Творения

У нас засеребрилась зима… Снега еще мало, но целый день — все деревья и земля в настоящем инее. Все время морозец… Солнце уже все время низко над горизонтом. На работе встречаешь уже поздние рассветы и ранние закаты, превращающие небо в икону. Шестая зима в изгнании. Из старых «частей листовых» мне сделали здесь прекрасные варежки, очень теплые.

По–прежнему дни работы в подземелье в полном одиночестве, с тачкой, на которой вывожу опилки на двор, оттуда открывается вид на реку, на озеро с островами–престолами.

Большим событием в моей жизни было то, что я прочитал, наконец, Первое свидание А. Белого. Это, конечно, замечательная поэма. Поэма состоит из четырех глав. Первая – автобиографическая и вместе с тем философская характеристика умонастроений «начала века». Вторая — духовная родина, главное событие поэмы — дом, семья Соловьевых — образы Владимира, Михаила и Сергея, Новодевичий монастырь. И так хороша эта глава. Третья — концерт в Москве — своеобразная передача музыки и поэзии, и, наконец, само «Свидание», земная встреча, превращающаяся в небесное посещение — по типу «Трех Свиданий». Четвертая глава — духовное распутье и светлая стезя от заповедной могилы. Первое свидание — это, по–моему, лебединая песня символизма, замыкающая длинную полосу софийных откровений. В жизни А. Белого — это переломный путь, с него могло бы начаться восхождение. «Но это быть могло, но стать не возмогло», и началось ниспадение.

В моей жизни духовной так значительно знакомство с поэмой. Так оно мне ко времени.

3.11.1935

Надвойцы

… Работаю по–прежнему. Только часы работы располагаются своеобразно: ночью с 12 до 6 часов и днем с 10 до половины второго… Такое расположение времени разбивает сон… Ночью хорошо работает мысль. А радость светлой мысли — одна из самых больших радостей.

Вышли в свет книги о Достоевском. Третий том материалов под редакцией Долинина и Жизнь Достоевского Л. Гроссмана… Жаль, что не получил их в руки…

9.11.1935

Надвойцы

Когда сидел в своей одиночке в Москве, через закрытое на три четверти окно каждый вечер заглядывал ко мне вечерний длинный луч… И я ждал его появления. И вот в течение ряда лет льются неустанно лучи любви, тянутся и прикасаются к душе руки, полные такой скромной, молчаливой, простой и вместе с тем такой самоотверженной, готовой к жертве нежности.

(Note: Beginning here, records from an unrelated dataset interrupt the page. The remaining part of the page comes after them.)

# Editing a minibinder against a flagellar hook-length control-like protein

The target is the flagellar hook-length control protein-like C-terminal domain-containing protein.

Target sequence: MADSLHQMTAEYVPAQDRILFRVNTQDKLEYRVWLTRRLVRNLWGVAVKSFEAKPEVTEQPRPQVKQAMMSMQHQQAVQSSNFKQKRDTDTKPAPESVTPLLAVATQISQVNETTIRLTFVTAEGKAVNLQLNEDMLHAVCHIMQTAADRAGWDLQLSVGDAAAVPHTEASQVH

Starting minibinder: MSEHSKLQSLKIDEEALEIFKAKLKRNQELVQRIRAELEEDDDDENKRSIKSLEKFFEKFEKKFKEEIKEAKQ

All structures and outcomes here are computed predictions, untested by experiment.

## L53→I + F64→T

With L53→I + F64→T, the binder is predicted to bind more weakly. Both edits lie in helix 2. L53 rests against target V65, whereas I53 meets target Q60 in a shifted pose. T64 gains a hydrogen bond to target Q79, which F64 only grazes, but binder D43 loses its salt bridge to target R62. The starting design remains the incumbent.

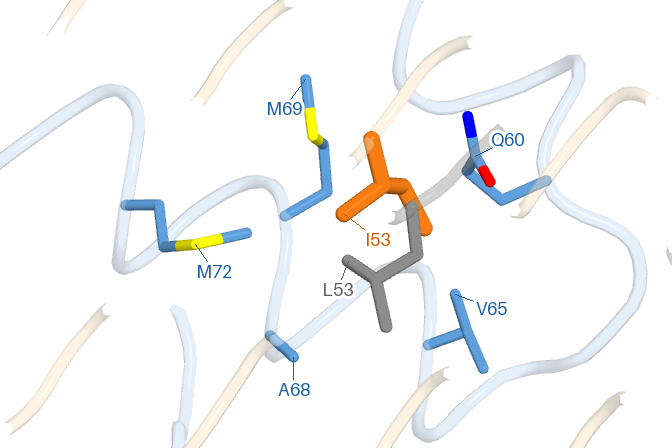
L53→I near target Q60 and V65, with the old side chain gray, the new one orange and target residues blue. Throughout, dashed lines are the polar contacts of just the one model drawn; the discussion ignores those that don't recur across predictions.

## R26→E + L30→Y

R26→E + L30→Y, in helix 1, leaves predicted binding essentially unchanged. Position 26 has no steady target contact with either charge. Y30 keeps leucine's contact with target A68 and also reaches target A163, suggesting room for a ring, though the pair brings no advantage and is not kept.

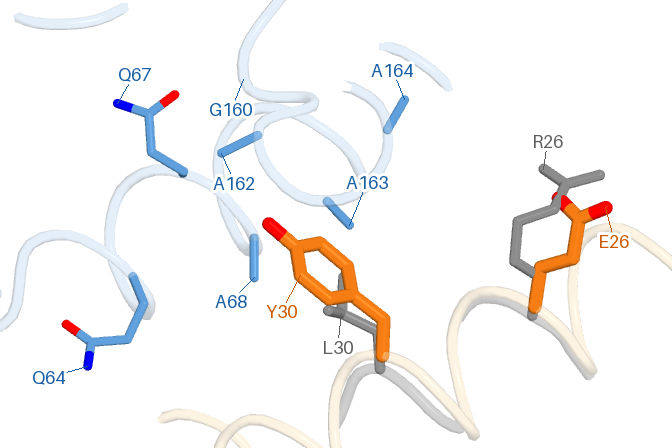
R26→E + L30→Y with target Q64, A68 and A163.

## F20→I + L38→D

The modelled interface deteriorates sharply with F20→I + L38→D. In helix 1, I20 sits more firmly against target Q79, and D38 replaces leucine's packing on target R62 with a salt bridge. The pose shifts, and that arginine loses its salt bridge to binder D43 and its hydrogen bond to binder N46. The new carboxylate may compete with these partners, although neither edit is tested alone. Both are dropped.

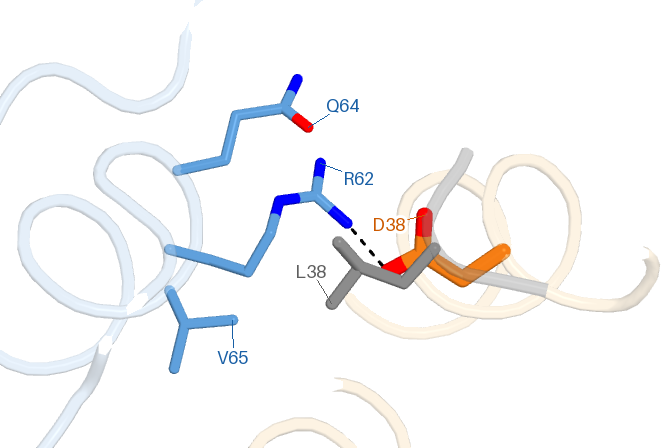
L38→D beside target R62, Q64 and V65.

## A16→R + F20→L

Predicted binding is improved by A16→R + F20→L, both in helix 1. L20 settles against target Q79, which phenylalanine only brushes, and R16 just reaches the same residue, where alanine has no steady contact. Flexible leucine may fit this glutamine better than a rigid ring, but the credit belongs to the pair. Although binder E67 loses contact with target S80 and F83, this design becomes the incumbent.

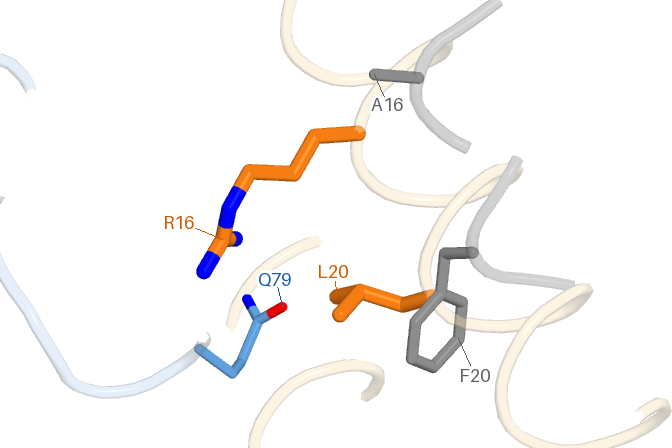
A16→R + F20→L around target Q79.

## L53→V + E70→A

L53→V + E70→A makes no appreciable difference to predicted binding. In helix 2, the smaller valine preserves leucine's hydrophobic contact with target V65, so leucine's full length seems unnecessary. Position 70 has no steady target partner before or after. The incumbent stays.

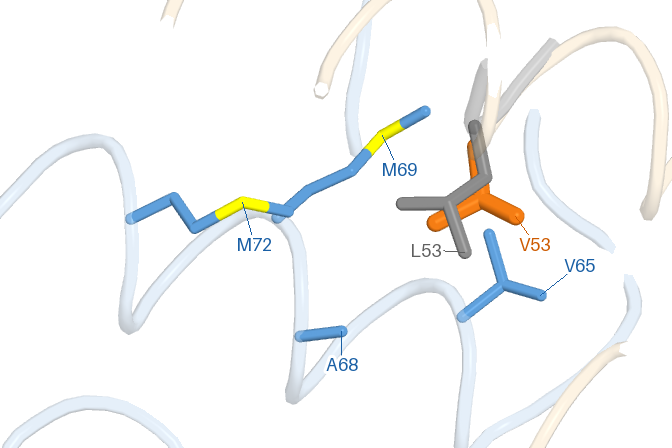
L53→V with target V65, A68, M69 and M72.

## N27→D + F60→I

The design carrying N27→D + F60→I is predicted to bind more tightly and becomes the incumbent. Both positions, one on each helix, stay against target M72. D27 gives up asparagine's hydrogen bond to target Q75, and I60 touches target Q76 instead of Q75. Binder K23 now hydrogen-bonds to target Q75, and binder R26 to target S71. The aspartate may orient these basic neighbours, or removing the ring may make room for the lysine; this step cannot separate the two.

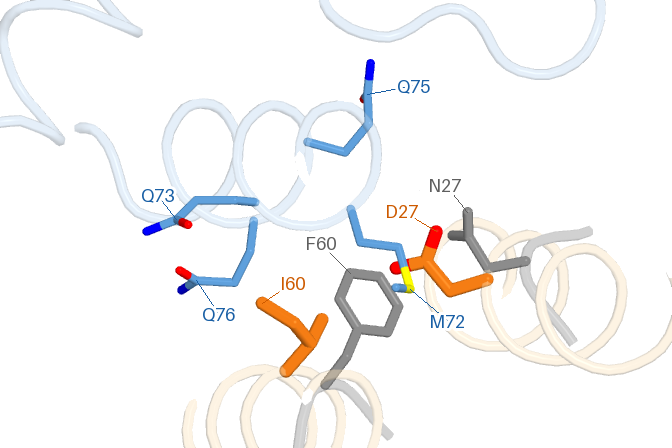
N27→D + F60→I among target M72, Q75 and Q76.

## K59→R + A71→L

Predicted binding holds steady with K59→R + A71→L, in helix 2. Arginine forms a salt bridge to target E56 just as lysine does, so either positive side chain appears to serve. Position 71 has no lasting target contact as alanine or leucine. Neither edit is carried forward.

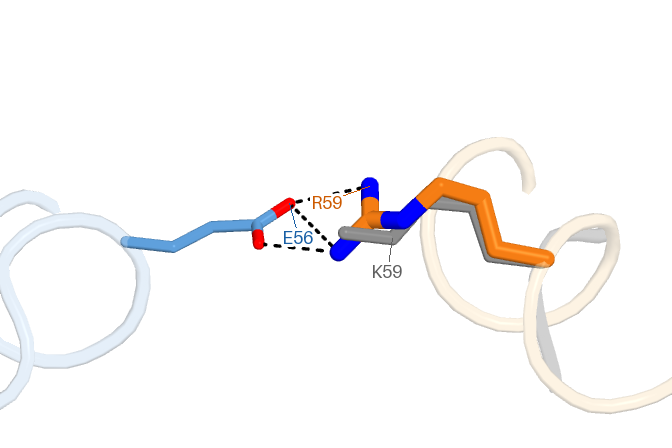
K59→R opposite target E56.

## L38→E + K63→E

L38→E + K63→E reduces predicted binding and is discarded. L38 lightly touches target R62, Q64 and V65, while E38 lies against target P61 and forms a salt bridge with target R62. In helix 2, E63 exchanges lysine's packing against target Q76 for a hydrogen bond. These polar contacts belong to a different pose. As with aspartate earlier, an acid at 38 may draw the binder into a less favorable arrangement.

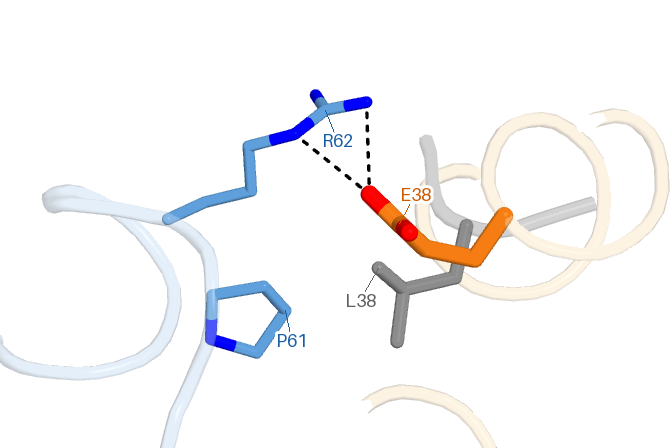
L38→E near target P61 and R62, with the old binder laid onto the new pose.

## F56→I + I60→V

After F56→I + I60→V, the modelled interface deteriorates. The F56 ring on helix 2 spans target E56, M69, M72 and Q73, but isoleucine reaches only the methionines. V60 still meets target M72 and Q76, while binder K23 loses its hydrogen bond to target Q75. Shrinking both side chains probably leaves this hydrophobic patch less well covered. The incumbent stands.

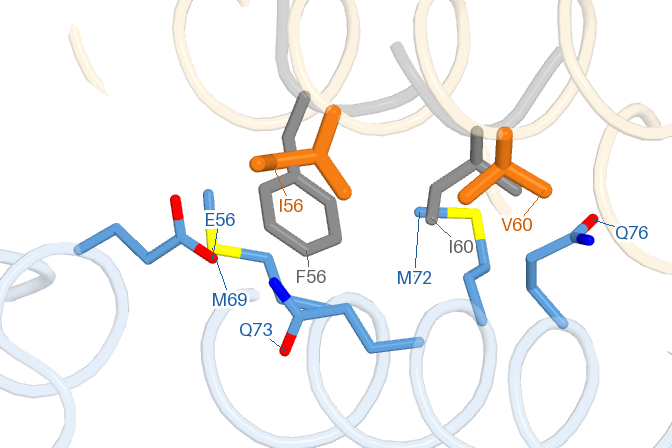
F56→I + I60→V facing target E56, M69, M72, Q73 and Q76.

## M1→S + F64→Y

Благо любви, живое свидетельство о ее действенной и неподклонной пространству и времени силе — это одно из самых драгоценных сокровищ в жизни. Из двух монахов, возвращающихся из города, я всегда был похож на того, кто хочет затопить тьму свою не в потоке слез, а в потоке радости. И в ночной песне Заратустры, помнишь ее, — для меня всегда самым дорогим были последние слова о том, что радость глубже скорби. И кажется мне теперь, что душа на одиноком и многоскорбном пути учится различать и впитывать в себя волны радости, струящиеся от каждой вещи, — от побелевшей от первого снега земли, от прозвучавшей по радио Бетховенской Фантазии, от улыбающегося лица ворочающего со мной «баланы» китайчонка и больше всего от слов молитвы, от Сладкого Имени и вместе от любящих и любимых взоров, незримо сияющих через марево печали…

Бог укрепляет меня не восторгами чрезвычайных посещений — удел избранников, — а тихим светом, излучающимся через неожиданно утончившуюся и ставшую прозрачной оболочку всего окружающего, и ангелы, которых Он посылает мне на пути, — я слышу веяние их крыльев — это ангелы простых вещей и так называемых «обыкновенных мгновений». И как будто указанием всего жизненного пути стали ежедневно повторяемые слова акафиста — «Весь бе в нижних и вышних никакоже отступи Неисчетный!»…

Своеобразно теперь разделяется время. В двенадцать часов ночи, по морозцу выхожу из барака, иду туда, к своему подземелью и, каждый раз отвозя свою тачку на дорогу, любуюсь несколько мгновений северным небом, тихими звездными огоньками, темнеющим в оснеженных берегах Выгом… Молюсь… В начале седьмого обычно возвращаюсь с работы и сейчас же спать. Сплю очень крепко до 9–ти, потом завтракаю, с 10 до половины второго опять работа, около 2–х в бараке, часов до 3,5 занят приготовлением и истреблением обеда, потом опять сплю, читаю, иногда отдыхаю, лежа слушаю звучащие мелодии. Сплю мало, но очень крепко и потому достаточно.